◆ **DATA TO PROCESS**
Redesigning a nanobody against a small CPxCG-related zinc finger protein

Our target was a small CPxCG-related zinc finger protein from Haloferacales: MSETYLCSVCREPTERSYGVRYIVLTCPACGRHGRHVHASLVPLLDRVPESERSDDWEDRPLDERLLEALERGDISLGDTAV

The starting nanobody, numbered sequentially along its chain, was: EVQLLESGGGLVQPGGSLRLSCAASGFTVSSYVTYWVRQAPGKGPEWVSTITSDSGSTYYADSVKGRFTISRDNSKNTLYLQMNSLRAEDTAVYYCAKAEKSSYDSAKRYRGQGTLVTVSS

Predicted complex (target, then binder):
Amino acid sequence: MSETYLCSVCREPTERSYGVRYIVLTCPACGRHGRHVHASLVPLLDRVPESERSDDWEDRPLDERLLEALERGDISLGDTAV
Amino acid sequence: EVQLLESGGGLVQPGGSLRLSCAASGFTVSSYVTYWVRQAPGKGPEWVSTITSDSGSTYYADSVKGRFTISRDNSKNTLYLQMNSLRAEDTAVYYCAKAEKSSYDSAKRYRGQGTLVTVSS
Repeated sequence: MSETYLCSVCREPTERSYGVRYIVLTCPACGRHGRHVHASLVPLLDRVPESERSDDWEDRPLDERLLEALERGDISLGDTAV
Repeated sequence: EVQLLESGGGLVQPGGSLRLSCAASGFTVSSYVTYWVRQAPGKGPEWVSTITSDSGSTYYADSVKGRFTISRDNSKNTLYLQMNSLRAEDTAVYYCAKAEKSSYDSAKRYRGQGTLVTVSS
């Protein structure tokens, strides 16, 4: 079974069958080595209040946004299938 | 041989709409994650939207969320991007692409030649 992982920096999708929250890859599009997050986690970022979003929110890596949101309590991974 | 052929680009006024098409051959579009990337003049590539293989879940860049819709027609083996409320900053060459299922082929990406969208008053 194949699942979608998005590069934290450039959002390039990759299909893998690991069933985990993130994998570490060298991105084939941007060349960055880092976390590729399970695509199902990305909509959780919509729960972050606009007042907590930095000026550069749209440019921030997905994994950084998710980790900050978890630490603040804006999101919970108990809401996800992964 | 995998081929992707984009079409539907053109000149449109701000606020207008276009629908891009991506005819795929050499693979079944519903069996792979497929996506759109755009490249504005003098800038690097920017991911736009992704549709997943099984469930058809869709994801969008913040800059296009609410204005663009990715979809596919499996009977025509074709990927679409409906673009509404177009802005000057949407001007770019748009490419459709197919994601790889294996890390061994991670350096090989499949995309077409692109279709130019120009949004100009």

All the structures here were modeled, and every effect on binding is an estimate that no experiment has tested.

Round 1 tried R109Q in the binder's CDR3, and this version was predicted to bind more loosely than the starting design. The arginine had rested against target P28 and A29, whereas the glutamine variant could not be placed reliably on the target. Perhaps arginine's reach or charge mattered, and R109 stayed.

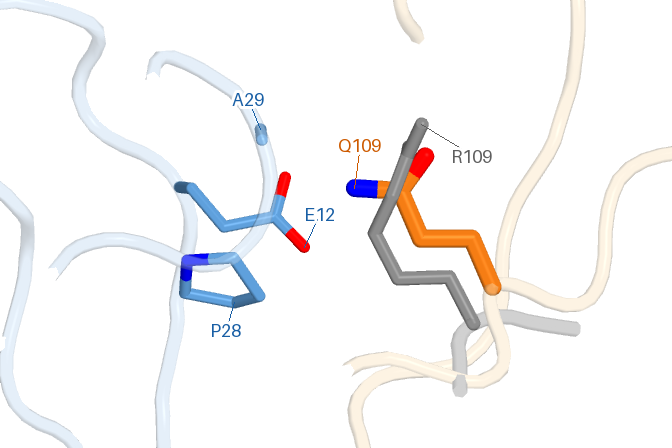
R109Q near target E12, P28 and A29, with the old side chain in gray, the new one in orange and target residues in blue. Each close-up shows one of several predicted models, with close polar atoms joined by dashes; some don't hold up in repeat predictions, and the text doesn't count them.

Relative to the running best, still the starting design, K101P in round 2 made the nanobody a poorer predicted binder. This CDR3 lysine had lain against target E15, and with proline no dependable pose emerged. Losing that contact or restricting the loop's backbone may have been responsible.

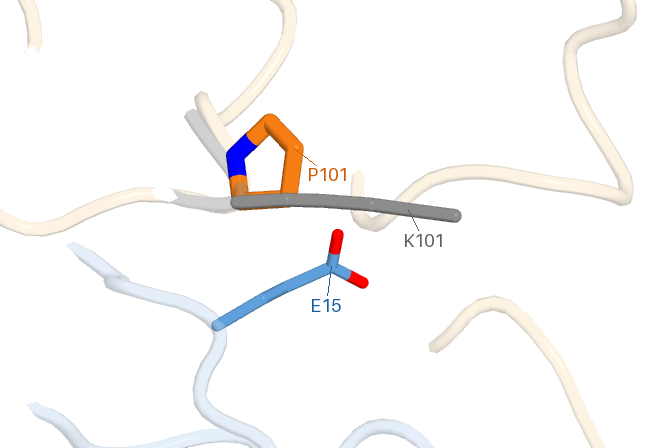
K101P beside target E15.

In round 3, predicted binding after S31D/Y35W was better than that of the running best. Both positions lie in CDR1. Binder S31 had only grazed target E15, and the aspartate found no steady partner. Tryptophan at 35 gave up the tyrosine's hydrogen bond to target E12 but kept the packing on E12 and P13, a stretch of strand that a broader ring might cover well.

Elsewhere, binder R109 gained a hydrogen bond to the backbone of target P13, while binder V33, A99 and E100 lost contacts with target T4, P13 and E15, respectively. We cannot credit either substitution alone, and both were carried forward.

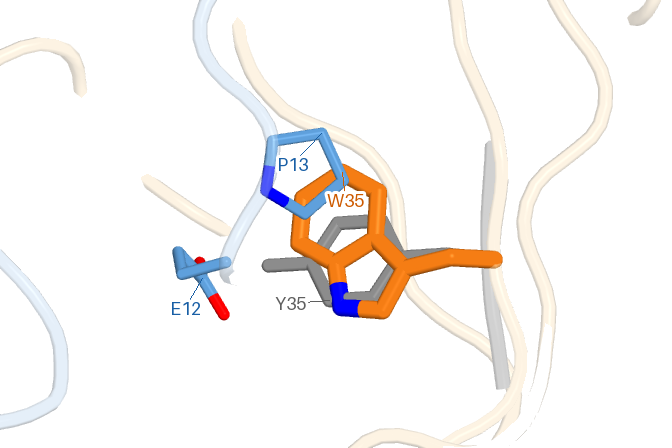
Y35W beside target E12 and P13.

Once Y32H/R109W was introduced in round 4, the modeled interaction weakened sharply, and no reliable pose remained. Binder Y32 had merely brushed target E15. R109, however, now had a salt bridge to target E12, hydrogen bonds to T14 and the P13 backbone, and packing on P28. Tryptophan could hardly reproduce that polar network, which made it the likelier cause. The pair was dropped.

==

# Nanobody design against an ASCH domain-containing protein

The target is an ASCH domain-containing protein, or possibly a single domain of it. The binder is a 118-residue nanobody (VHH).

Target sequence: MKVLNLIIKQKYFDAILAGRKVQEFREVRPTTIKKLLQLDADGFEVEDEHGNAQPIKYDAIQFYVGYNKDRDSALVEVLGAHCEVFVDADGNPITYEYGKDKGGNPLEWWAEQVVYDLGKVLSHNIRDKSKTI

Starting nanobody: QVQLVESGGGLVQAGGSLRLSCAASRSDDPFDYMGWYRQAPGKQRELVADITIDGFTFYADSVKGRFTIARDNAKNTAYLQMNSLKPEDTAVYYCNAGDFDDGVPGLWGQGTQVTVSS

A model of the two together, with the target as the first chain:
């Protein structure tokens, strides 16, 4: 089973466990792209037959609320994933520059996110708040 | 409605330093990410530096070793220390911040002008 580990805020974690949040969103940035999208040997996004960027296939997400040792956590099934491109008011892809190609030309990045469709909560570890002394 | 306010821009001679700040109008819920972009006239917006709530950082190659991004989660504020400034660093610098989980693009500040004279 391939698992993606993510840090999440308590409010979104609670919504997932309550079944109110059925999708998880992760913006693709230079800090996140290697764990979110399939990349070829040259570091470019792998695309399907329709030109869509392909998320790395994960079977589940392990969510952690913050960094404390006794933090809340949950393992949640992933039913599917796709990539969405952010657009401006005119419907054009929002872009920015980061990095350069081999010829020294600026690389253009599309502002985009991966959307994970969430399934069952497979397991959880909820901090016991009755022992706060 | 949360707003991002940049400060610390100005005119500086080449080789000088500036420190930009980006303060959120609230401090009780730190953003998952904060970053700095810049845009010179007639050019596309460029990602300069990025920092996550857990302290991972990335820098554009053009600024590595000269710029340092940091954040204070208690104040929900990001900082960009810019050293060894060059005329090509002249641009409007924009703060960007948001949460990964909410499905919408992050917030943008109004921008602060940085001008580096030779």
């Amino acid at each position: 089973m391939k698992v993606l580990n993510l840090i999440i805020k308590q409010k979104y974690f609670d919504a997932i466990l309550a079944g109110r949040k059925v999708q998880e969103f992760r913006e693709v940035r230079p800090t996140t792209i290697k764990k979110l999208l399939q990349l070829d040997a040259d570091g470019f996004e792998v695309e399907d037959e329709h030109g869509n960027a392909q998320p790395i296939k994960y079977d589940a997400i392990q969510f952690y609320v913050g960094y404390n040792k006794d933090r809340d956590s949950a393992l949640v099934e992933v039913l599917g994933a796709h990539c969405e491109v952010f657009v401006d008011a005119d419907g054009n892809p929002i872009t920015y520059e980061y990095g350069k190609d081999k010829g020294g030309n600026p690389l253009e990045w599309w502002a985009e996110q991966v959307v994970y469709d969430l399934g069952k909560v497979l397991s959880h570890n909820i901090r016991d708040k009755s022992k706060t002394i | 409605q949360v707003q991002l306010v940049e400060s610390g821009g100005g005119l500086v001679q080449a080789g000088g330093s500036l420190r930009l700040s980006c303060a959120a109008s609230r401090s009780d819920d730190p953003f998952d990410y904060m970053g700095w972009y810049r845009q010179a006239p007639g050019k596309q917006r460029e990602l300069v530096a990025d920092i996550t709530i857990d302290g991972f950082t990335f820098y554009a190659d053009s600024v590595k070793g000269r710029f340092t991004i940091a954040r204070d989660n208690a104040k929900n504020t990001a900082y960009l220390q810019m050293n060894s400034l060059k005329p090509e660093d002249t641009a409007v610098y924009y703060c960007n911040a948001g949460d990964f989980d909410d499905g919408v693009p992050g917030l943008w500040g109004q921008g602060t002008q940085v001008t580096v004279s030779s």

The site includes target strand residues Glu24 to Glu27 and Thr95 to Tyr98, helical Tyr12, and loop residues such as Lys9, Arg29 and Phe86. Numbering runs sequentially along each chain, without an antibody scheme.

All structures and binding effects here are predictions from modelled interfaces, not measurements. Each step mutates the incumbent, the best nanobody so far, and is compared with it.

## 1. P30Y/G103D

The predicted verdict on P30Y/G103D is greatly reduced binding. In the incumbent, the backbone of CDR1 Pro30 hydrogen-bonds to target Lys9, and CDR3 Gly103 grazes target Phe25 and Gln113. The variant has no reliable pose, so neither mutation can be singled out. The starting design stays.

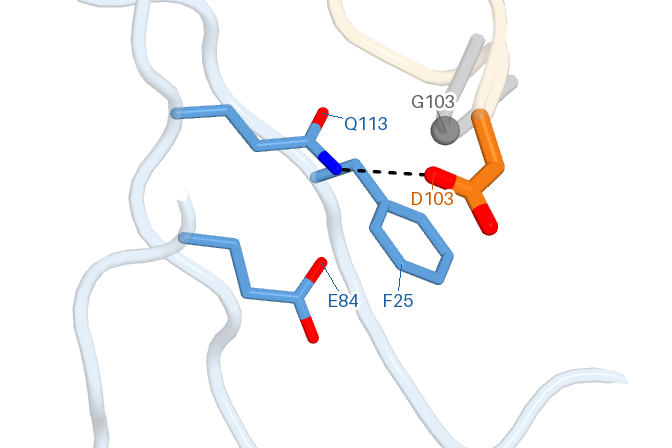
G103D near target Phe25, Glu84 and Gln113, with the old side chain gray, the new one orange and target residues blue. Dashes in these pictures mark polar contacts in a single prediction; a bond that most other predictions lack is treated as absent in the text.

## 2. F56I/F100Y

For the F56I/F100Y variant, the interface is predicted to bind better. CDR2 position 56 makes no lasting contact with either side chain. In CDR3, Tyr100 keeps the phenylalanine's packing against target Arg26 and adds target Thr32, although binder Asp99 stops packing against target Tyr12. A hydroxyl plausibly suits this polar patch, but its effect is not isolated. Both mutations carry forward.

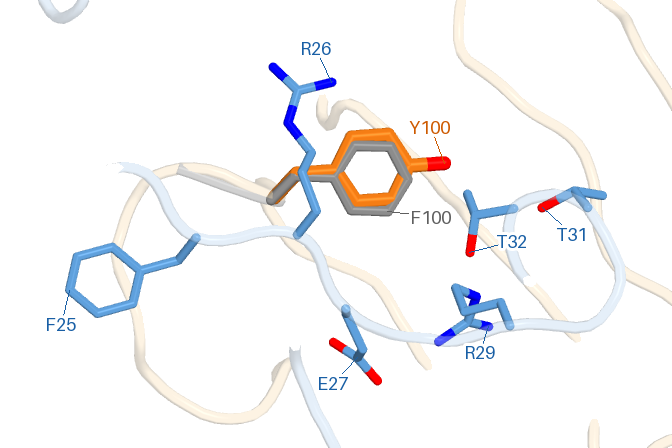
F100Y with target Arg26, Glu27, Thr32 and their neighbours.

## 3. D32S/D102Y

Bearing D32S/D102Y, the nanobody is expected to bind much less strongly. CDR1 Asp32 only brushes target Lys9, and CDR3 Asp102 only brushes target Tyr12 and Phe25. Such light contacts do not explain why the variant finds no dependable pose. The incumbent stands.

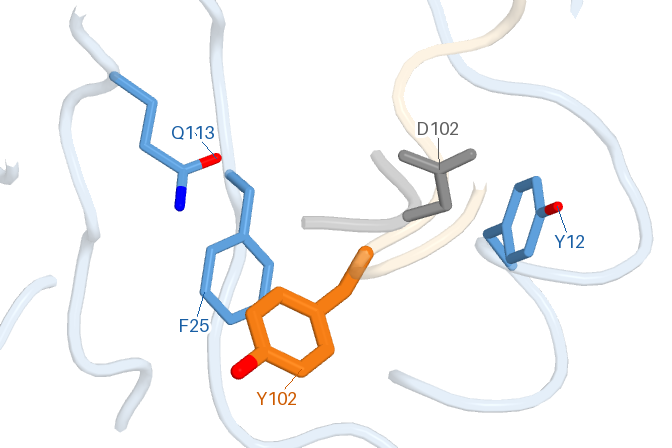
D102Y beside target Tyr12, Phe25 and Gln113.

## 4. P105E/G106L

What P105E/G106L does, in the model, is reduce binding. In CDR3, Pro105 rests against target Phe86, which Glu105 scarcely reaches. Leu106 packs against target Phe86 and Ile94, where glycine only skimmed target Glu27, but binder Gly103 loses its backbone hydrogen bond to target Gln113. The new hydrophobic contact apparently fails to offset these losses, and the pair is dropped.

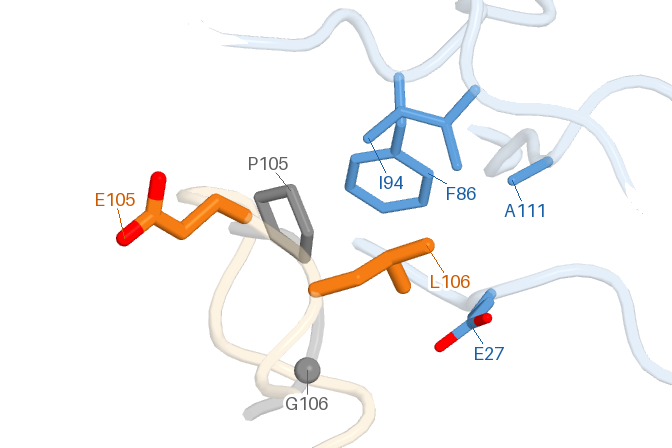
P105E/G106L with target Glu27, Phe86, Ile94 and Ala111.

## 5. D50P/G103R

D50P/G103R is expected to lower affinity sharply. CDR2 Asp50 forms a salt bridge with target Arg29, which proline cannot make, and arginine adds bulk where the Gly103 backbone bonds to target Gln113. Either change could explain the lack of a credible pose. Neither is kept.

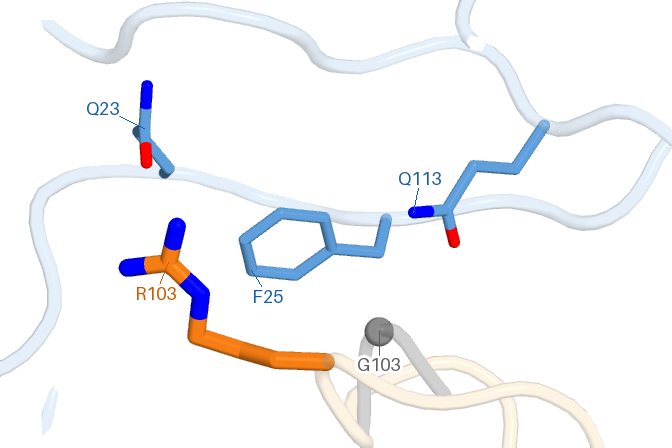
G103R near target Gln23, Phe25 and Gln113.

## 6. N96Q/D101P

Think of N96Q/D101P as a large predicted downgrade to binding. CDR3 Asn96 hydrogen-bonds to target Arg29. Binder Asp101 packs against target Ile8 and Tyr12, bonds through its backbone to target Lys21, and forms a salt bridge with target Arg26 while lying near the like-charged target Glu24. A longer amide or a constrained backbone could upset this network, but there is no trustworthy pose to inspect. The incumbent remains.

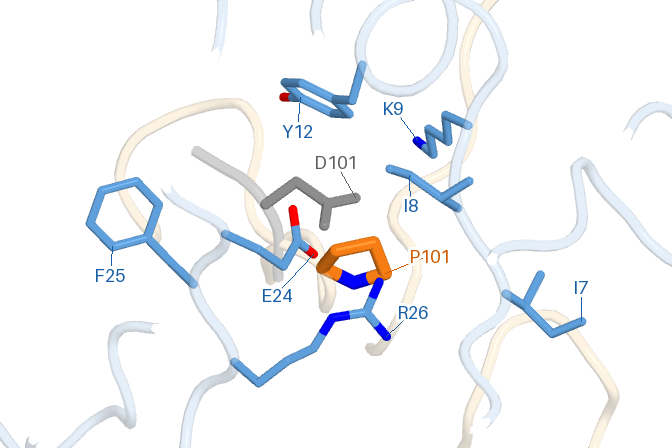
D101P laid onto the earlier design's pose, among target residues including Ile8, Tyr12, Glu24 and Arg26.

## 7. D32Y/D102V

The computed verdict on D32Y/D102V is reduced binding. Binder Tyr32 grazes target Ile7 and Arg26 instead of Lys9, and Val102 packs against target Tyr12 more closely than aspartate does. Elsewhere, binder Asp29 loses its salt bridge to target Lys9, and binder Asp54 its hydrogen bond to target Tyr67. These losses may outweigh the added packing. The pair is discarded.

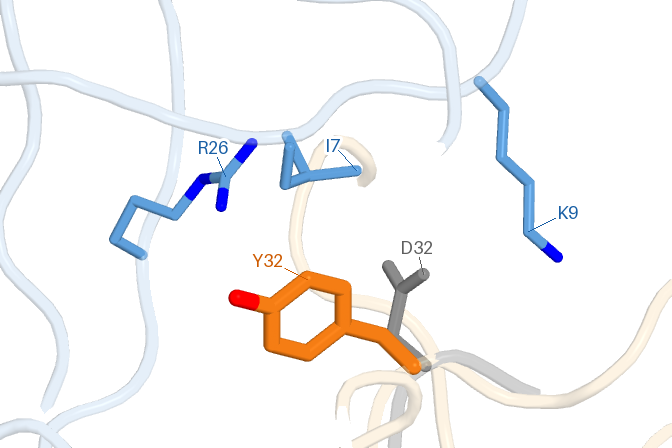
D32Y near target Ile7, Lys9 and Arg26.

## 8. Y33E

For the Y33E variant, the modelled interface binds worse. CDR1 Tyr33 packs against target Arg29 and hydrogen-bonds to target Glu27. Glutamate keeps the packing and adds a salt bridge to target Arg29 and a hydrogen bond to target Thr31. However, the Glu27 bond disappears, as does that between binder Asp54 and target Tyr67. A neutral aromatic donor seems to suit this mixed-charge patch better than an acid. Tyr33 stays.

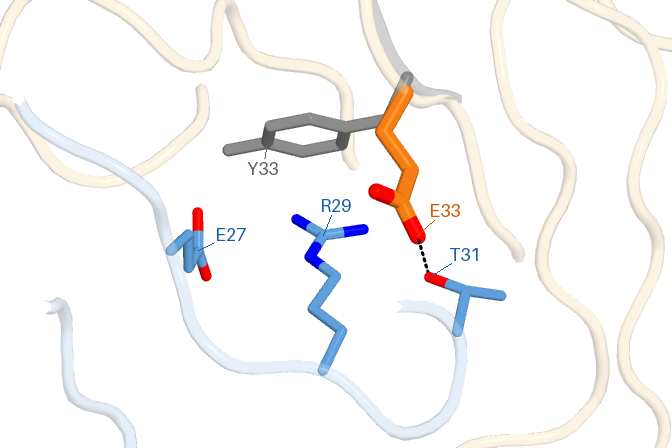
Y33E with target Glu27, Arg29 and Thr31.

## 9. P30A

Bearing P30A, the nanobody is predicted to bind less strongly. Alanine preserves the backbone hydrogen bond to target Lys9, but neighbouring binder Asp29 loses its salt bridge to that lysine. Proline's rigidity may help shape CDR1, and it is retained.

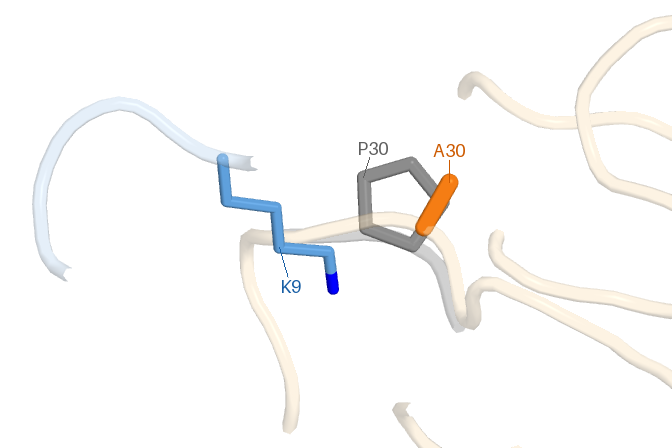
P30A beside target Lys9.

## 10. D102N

◆ **WHAT YOU NEED TO DO**
Using the data above, give again exactly the lines starting at the one holding "## 7. D32Y/D102V" and ending at the one holding "## 10. D102N", inclusive, and nothing more. Omit the pictures.

◆ **REPLY TO THE EXERCISE**
## 7. D32Y/D102V

The computed verdict on D32Y/D102V is reduced binding. Binder Tyr32 grazes target Ile7 and Arg26 instead of Lys9, and Val102 packs against target Tyr12 more closely than aspartate does. Elsewhere, binder Asp29 loses its salt bridge to target Lys9, and binder Asp54 its hydrogen bond to target Tyr67. These losses may outweigh the added packing. The pair is discarded.

D32Y near target Ile7, Lys9 and Arg26.

## 8. Y33E

For the Y33E variant, the modelled interface binds worse. CDR1 Tyr33 packs against target Arg29 and hydrogen-bonds to target Glu27. Glutamate keeps the packing and adds a salt bridge to target Arg29 and a hydrogen bond to target Thr31. However, the Glu27 bond disappears, as does that between binder Asp54 and target Tyr67. A neutral aromatic donor seems to suit this mixed-charge patch better than an acid. Tyr33 stays.

Y33E with target Glu27, Arg29 and Thr31.

## 9. P30A

Bearing P30A, the nanobody is predicted to bind less strongly. Alanine preserves the backbone hydrogen bond to target Lys9, but neighbouring binder Asp29 loses its salt bridge to that lysine. Proline's rigidity may help shape CDR1, and it is retained.

P30A beside target Lys9.

## 10. D102N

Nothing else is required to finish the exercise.